If you’ve ever spent time praying for someone who’s going through a hard time—just holding someone in your heart before God, and asking God for help—you’ve probably gotten the sense that God’s okay with delay. It doesn’t feel like God rushes to grant those prayers. When you’re somewhere in the middle of what St. John of the Cross called “the dark night of the soul,” it can feel an awful lot like wrestling with God; and God’s refusal to cooperate can leave you walking with a spiritual limp. That’s the power of this strange story: not that it makes sense on its own, or solves a neat theological problem, but that it gives such a beautiful image for that real experience of wrestling with God.
Some of you have heard me preach a couple hundred sermons by now; you know that I could probably wrap things up with a neat little bow in the next ninety seconds or so. But I want to resist that urge. I think that would cheapen things, somehow. I think it would miss the point. The divine wrestler renames Jacob to Yisrael, “he strives with God,” and from that day on his descendants, the people of God, would become known as Israel. If you ever hear “Israel” in church, in the liturgy or the readings, it’s not referring to the modern State of Israel, but to that idea of Israel as the faithful people of God, whose very name comes from the observation that our life of faith is a life of wrestling, and not of tidy answers.
So here’s an observation, rather than an answer: the ending of the story is very different from the contents of Jacob’s prayer. As he awaits the arrival of Esau and his 400 men, Jacob cries out to God, “Deliver me, please, from the hand of my brother, from the hand of Esau, for I am afraid of him; he may come and kill us all.” (Gen. 32:11)

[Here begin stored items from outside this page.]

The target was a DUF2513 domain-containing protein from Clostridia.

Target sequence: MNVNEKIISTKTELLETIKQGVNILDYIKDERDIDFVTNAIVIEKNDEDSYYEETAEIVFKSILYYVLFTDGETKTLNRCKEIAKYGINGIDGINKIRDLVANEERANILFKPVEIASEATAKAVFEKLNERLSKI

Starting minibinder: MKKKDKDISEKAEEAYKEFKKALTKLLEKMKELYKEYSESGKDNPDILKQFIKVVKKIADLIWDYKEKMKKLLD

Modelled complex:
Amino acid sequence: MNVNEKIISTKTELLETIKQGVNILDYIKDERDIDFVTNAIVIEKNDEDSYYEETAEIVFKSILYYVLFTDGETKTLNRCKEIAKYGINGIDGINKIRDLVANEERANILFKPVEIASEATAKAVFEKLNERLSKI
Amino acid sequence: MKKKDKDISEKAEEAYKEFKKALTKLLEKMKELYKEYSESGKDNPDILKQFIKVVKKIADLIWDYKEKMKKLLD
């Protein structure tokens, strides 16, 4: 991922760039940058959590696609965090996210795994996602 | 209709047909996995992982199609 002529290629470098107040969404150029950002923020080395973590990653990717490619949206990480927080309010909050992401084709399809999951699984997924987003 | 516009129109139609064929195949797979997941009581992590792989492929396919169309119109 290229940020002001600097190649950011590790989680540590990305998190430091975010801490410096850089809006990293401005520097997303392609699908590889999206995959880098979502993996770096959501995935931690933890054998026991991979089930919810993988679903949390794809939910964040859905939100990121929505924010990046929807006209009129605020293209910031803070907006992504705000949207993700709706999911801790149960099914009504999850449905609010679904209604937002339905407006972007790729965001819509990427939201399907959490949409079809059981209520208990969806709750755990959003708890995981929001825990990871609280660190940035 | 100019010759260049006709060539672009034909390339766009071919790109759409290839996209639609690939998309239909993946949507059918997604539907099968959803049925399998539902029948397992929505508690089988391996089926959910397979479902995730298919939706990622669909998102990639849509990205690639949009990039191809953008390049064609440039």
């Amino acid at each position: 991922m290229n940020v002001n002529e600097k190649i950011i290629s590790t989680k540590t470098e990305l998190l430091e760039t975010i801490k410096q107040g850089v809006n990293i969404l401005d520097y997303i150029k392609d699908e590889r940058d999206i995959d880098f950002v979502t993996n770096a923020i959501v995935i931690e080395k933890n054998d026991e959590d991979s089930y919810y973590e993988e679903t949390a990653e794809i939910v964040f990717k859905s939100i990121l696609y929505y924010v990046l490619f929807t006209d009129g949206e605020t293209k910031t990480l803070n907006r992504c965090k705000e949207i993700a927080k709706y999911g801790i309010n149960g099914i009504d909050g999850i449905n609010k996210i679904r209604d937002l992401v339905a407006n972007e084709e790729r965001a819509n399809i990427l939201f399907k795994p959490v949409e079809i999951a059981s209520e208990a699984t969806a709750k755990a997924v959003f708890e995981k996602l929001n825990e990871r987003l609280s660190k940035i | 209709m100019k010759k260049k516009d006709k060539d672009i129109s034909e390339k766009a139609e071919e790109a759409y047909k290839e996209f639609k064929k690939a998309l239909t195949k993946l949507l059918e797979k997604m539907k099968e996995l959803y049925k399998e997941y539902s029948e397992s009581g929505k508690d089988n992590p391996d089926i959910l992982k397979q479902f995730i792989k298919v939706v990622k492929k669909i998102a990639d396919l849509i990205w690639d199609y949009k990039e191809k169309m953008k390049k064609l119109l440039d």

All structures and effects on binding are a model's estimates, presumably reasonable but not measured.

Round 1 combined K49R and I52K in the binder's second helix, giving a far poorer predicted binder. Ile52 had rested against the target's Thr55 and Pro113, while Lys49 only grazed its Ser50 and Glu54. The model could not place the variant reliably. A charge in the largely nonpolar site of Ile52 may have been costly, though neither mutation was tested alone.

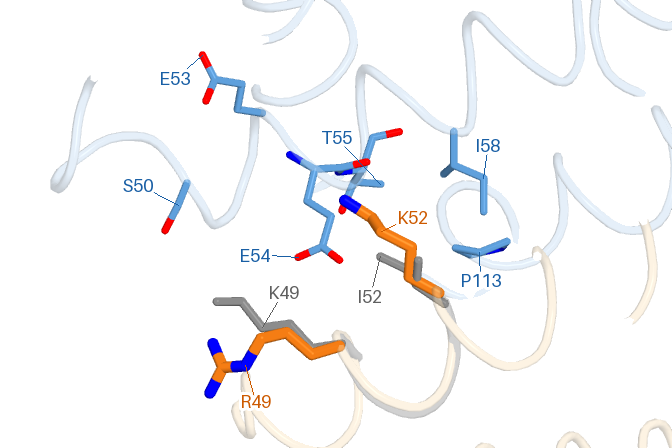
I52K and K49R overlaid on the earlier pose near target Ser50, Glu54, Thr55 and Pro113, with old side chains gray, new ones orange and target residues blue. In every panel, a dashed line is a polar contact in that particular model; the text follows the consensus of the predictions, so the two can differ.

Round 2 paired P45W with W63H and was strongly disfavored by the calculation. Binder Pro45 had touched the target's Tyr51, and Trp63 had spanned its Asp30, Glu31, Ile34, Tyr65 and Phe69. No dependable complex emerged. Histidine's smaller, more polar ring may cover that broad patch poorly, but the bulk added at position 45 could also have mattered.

And then night falls, and Jacob wrestles with God, and God does not answer Jacob’s prayer. God doesn’t give in and give him what he wants, like the unjust judge would. God doesn’t give him the means to escape from his brother. In fact, God literally slows him down with a blow to the hip, so that he cannot escape, so that all he can do is to walk humbly, limping toward his fate. God does not deliver Jacob from the hands of Esau; God delivers him into the hands of Esau. But it turns out that God knew all along what Jacob did not. The hands of Esau are not hands of violence. They are hands of love. The arm of his brother is not raised for a blow, but for an embrace.
Jacob wrestles with God, and God does not grant Jacob what he asks. Because the outcome God has in mind is so much more than anything that Jacob even thought to pray for.
There are no easy answers to our prayers. We rarely get to wake up in the morning, like Jacob, and see all our problems solved. There’s a reason that the apostle Paul has to urge his readers, again and again, to be patient and persistent, reminding them always of the need to endure.
And yet even as we accept that God might not immediately answer our prayers—even as we prepare ourselves to endure the world as it is—we hold fast to the faith that Paul proclaimed, which is the faith that God is preparing for us things better than we can imagine. That “weeping may spend the night, but joy comes in the morning” (Psalm 30:5)—however long that night may be. That on the other side of death lies not the abyss, but new life. That “The Lord shall preserve you from all evil; * it is he who shall keep you safe. The Lord shall watch over your going out and your coming in, * from this time forth for evermore.” (Psalm 121:7-8) Amen.